Whole idea of launching TLTRO funds was to provide system level and targeted liquidity to sectors with liquidity constraints--something banks clearly did not do, shows Trend and Progress Report

NBFCs, loans, RBI
The RBI extended Rs 1.12 trillion through TLTROs for banks to lend to NBFCs and small and medium enterprises
Anup Roy Mumbai
3 min read Last Updated : Dec 31 2020 | 1:09 AM IST
Banks deployed more than 70 per cent money raised through targeted long-term repo (TLTRO) in papers issued by AAA-rated non-banking finance companies (NBFC), defeating the very purpose of the special liquidity operations.  

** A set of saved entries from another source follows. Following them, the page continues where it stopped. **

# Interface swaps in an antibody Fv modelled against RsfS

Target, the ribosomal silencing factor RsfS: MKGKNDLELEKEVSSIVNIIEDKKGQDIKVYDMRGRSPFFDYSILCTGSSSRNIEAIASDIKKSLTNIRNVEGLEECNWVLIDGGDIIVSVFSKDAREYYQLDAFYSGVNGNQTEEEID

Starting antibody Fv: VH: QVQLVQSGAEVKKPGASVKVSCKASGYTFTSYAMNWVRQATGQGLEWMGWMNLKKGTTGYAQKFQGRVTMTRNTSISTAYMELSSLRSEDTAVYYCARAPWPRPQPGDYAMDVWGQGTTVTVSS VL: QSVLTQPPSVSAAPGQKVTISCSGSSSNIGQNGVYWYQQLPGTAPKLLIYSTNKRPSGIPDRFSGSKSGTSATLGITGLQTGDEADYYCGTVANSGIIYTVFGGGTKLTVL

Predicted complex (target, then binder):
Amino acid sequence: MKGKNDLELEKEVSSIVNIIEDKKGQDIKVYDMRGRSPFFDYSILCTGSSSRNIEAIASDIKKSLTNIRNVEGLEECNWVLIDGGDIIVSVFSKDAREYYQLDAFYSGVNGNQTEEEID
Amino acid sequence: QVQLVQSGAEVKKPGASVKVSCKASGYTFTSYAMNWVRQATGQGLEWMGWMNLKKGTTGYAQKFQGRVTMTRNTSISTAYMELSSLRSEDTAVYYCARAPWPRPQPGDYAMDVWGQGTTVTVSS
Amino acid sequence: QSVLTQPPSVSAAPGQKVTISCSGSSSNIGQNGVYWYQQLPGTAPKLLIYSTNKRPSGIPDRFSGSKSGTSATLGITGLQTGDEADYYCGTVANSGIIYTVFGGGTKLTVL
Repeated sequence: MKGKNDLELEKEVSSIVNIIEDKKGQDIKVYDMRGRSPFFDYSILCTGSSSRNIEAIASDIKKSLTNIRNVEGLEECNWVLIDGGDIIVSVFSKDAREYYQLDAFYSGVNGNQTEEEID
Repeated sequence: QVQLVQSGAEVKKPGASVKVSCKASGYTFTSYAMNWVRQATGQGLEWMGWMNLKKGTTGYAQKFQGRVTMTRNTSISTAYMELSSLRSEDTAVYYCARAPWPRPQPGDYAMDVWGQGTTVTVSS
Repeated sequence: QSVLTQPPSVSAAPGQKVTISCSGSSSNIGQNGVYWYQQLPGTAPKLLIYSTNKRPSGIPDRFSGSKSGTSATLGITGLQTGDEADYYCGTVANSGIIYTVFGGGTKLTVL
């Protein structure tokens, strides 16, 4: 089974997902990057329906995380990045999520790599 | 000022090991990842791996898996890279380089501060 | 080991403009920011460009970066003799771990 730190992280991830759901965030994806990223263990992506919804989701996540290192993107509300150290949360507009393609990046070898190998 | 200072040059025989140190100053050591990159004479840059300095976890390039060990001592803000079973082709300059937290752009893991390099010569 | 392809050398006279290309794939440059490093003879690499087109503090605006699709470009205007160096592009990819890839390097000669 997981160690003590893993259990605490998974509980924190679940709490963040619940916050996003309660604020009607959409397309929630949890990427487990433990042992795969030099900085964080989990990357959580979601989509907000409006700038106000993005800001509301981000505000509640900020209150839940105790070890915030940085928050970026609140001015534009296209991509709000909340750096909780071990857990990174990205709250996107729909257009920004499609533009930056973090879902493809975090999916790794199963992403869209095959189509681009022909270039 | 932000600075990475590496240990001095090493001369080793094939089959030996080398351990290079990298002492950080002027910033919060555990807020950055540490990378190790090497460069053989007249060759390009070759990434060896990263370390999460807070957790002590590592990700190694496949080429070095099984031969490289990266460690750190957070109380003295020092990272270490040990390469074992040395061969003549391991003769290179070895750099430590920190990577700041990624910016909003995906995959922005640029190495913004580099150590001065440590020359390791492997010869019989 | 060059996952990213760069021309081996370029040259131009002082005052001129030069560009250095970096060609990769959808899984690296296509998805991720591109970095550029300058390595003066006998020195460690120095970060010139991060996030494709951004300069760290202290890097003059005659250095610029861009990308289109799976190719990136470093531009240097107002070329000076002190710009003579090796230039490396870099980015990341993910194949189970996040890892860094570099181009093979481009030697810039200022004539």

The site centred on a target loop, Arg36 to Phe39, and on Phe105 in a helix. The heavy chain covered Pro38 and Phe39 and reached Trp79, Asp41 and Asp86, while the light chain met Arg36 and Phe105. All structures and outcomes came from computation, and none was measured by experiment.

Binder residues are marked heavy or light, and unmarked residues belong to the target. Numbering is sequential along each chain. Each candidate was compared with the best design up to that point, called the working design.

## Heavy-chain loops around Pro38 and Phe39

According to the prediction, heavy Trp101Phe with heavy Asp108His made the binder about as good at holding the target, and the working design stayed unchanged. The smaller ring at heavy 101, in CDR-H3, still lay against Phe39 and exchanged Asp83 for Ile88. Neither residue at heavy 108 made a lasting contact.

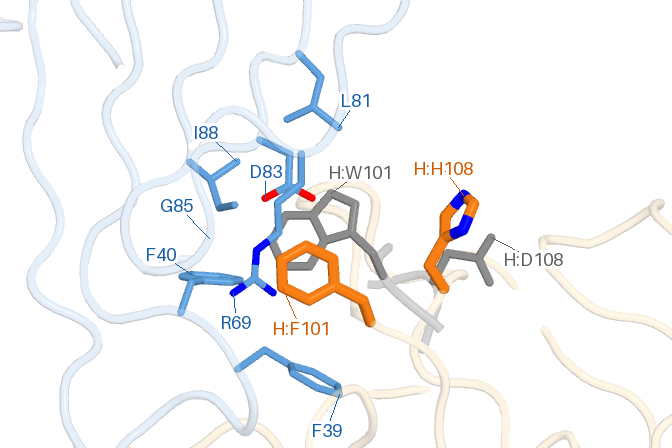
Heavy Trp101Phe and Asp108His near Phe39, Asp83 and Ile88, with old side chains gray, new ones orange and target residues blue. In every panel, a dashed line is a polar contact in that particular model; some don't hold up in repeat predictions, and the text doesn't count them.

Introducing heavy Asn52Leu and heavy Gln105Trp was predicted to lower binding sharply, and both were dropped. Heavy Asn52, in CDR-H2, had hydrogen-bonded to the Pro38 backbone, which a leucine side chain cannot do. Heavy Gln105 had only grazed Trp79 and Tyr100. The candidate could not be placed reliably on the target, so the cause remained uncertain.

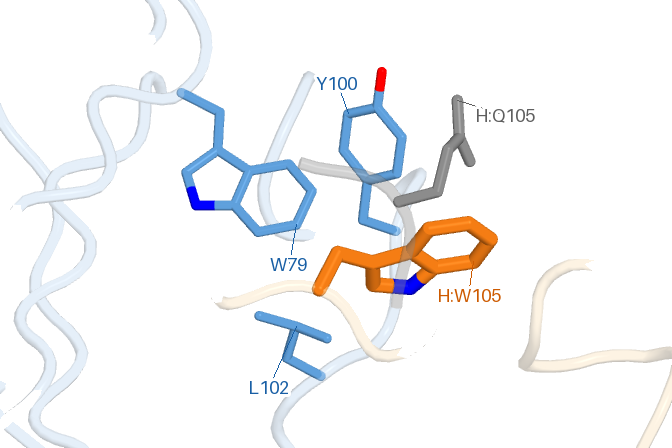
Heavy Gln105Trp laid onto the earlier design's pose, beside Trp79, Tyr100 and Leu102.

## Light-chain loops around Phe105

The top-rated NBFCs did not need special assistance from the RBI or banks. They had enough access to the debt markets and had a comfortable liquidity position. The whole idea of launching the TLTRO funds, in various batches, was to provide system level liquidity as well as “targeted liquidity to sectors and entities experiencing liquidity constraints and restricted market access.” 

Clearly, banks did not do it, data released by RBI’s Trend and Progress Report showed.  

The RBI extended Rs 1.12 trillion through TLTROs for banks to lend to NBFCs and small and medium enterprises. Of this, Rs 76,843 crore were requested by NBFCs and housing finance companies (HFCs), four-fifth of which has been disbursed.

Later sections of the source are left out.